**What you need to do**
Return, word for word, every entry in the listing below, but not its images.

▬▬▬▬▬▬

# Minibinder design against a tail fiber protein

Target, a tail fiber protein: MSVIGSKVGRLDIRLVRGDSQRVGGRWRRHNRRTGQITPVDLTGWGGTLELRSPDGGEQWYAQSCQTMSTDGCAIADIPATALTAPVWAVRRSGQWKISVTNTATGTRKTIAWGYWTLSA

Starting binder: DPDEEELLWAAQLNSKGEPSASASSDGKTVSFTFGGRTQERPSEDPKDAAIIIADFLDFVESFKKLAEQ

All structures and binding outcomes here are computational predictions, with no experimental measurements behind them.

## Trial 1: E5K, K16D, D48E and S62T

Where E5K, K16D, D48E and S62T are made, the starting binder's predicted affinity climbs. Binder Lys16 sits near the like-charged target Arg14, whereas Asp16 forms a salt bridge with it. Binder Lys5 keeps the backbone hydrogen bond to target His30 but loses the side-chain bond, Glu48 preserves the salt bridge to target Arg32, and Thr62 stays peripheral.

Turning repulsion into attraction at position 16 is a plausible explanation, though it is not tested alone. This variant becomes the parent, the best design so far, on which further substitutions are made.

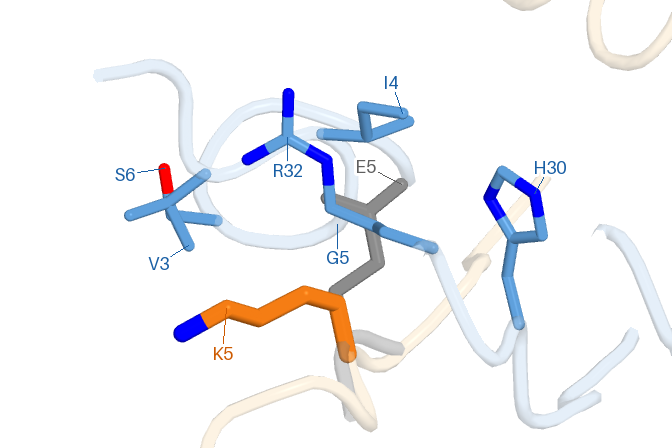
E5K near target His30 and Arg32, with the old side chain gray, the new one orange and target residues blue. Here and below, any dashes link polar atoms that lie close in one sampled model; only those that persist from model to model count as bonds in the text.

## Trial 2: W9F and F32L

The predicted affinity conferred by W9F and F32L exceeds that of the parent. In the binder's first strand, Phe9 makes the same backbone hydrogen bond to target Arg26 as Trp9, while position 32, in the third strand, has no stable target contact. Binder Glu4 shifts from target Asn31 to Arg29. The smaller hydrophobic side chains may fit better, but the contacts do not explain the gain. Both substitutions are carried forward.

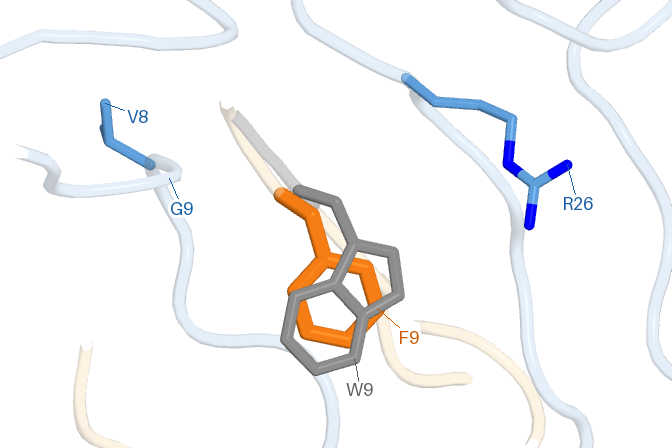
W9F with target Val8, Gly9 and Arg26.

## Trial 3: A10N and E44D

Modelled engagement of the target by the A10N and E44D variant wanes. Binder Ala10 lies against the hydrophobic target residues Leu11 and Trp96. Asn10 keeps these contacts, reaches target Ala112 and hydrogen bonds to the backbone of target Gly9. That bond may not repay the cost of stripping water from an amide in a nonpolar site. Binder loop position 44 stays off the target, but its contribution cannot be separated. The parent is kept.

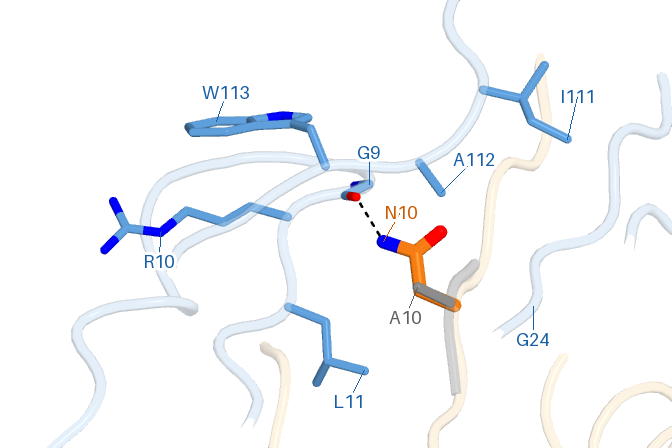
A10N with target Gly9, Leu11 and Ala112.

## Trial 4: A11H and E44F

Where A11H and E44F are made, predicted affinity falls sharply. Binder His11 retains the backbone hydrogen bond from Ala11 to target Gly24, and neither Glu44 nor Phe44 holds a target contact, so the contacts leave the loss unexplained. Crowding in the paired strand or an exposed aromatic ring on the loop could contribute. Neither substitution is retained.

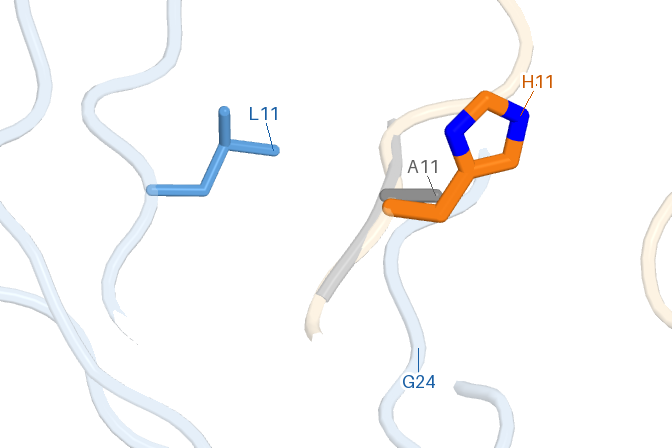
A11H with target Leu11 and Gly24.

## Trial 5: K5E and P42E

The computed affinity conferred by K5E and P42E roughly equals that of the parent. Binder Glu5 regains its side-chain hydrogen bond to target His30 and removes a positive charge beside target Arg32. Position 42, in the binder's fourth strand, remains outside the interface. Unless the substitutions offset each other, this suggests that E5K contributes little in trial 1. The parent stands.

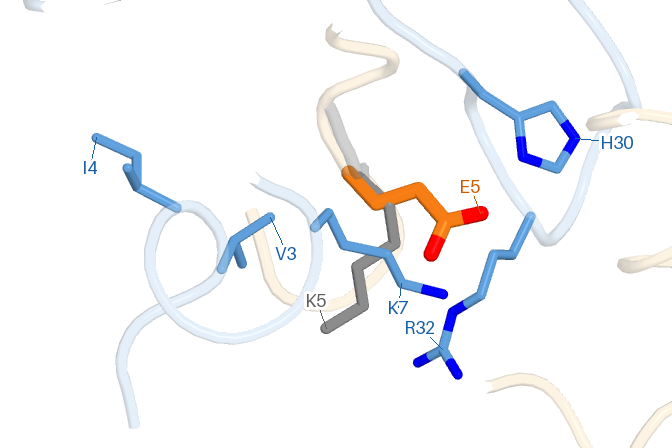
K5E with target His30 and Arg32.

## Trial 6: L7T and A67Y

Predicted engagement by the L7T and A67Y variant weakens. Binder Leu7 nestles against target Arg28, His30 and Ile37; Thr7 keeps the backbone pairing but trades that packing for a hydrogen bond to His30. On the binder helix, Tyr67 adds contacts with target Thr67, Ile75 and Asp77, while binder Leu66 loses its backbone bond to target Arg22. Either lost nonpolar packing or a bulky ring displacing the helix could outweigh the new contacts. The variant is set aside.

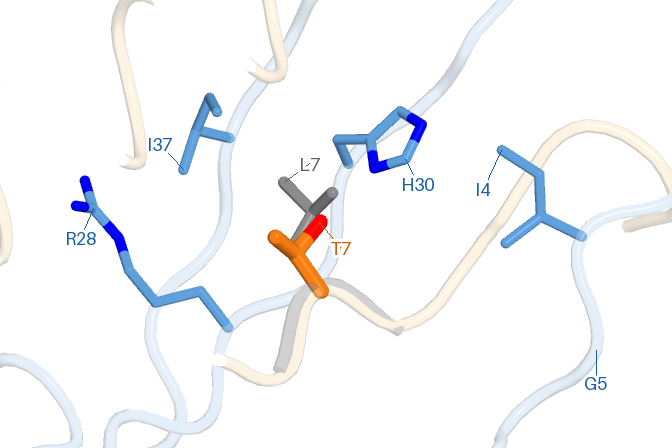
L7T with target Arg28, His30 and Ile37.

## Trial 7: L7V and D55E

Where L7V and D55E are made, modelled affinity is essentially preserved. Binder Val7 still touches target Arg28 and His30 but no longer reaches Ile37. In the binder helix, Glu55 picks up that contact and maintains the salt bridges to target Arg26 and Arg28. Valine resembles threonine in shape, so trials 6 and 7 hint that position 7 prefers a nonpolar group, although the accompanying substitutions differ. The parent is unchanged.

▬▬▬▬▬▬

**Output below**
# Minibinder design against a tail fiber protein

Target, a tail fiber protein: MSVIGSKVGRLDIRLVRGDSQRVGGRWRRHNRRTGQITPVDLTGWGGTLELRSPDGGEQWYAQSCQTMSTDGCAIADIPATALTAPVWAVRRSGQWKISVTNTATGTRKTIAWGYWTLSA

Starting binder: DPDEEELLWAAQLNSKGEPSASASSDGKTVSFTFGGRTQERPSEDPKDAAIIIADFLDFVESFKKLAEQ

All structures and binding outcomes here are computational predictions, with no experimental measurements behind them.

## Trial 1: E5K, K16D, D48E and S62T

Where E5K, K16D, D48E and S62T are made, the starting binder's predicted affinity climbs. Binder Lys16 sits near the like-charged target Arg14, whereas Asp16 forms a salt bridge with it. Binder Lys5 keeps the backbone hydrogen bond to target His30 but loses the side-chain bond, Glu48 preserves the salt bridge to target Arg32, and Thr62 stays peripheral.

Turning repulsion into attraction at position 16 is a plausible explanation, though it is not tested alone. This variant becomes the parent, the best design so far, on which further substitutions are made.

E5K near target His30 and Arg32, with the old side chain gray, the new one orange and target residues blue. Here and below, any dashes link polar atoms that lie close in one sampled model; only those that persist from model to model count as bonds in the text.

## Trial 2: W9F and F32L

The predicted affinity conferred by W9F and F32L exceeds that of the parent. In the binder's first strand, Phe9 makes the same backbone hydrogen bond to target Arg26 as Trp9, while position 32, in the third strand, has no stable target contact. Binder Glu4 shifts from target Asn31 to Arg29. The smaller hydrophobic side chains may fit better, but the contacts do not explain the gain. Both substitutions are carried forward.

W9F with target Val8, Gly9 and Arg26.

## Trial 3: A10N and E44D

Modelled engagement of the target by the A10N and E44D variant wanes. Binder Ala10 lies against the hydrophobic target residues Leu11 and Trp96. Asn10 keeps these contacts, reaches target Ala112 and hydrogen bonds to the backbone of target Gly9. That bond may not repay the cost of stripping water from an amide in a nonpolar site. Binder loop position 44 stays off the target, but its contribution cannot be separated. The parent is kept.

A10N with target Gly9, Leu11 and Ala112.

## Trial 4: A11H and E44F

Where A11H and E44F are made, predicted affinity falls sharply. Binder His11 retains the backbone hydrogen bond from Ala11 to target Gly24, and neither Glu44 nor Phe44 holds a target contact, so the contacts leave the loss unexplained. Crowding in the paired strand or an exposed aromatic ring on the loop could contribute. Neither substitution is retained.

A11H with target Leu11 and Gly24.

## Trial 5: K5E and P42E

The computed affinity conferred by K5E and P42E roughly equals that of the parent. Binder Glu5 regains its side-chain hydrogen bond to target His30 and removes a positive charge beside target Arg32. Position 42, in the binder's fourth strand, remains outside the interface. Unless the substitutions offset each other, this suggests that E5K contributes little in trial 1. The parent stands.

K5E with target His30 and Arg32.

## Trial 6: L7T and A67Y

Predicted engagement by the L7T and A67Y variant weakens. Binder Leu7 nestles against target Arg28, His30 and Ile37; Thr7 keeps the backbone pairing but trades that packing for a hydrogen bond to His30. On the binder helix, Tyr67 adds contacts with target Thr67, Ile75 and Asp77, while binder Leu66 loses its backbone bond to target Arg22. Either lost nonpolar packing or a bulky ring displacing the helix could outweigh the new contacts. The variant is set aside.

L7T with target Arg28, His30 and Ile37.

## Trial 7: L7V and D55E

Where L7V and D55E are made, modelled affinity is essentially preserved. Binder Val7 still touches target Arg28 and His30 but no longer reaches Ile37. In the binder helix, Glu55 picks up that contact and maintains the salt bridges to target Arg26 and Arg28. Valine resembles threonine in shape, so trials 6 and 7 hint that position 7 prefers a nonpolar group, although the accompanying substitutions differ. The parent is unchanged.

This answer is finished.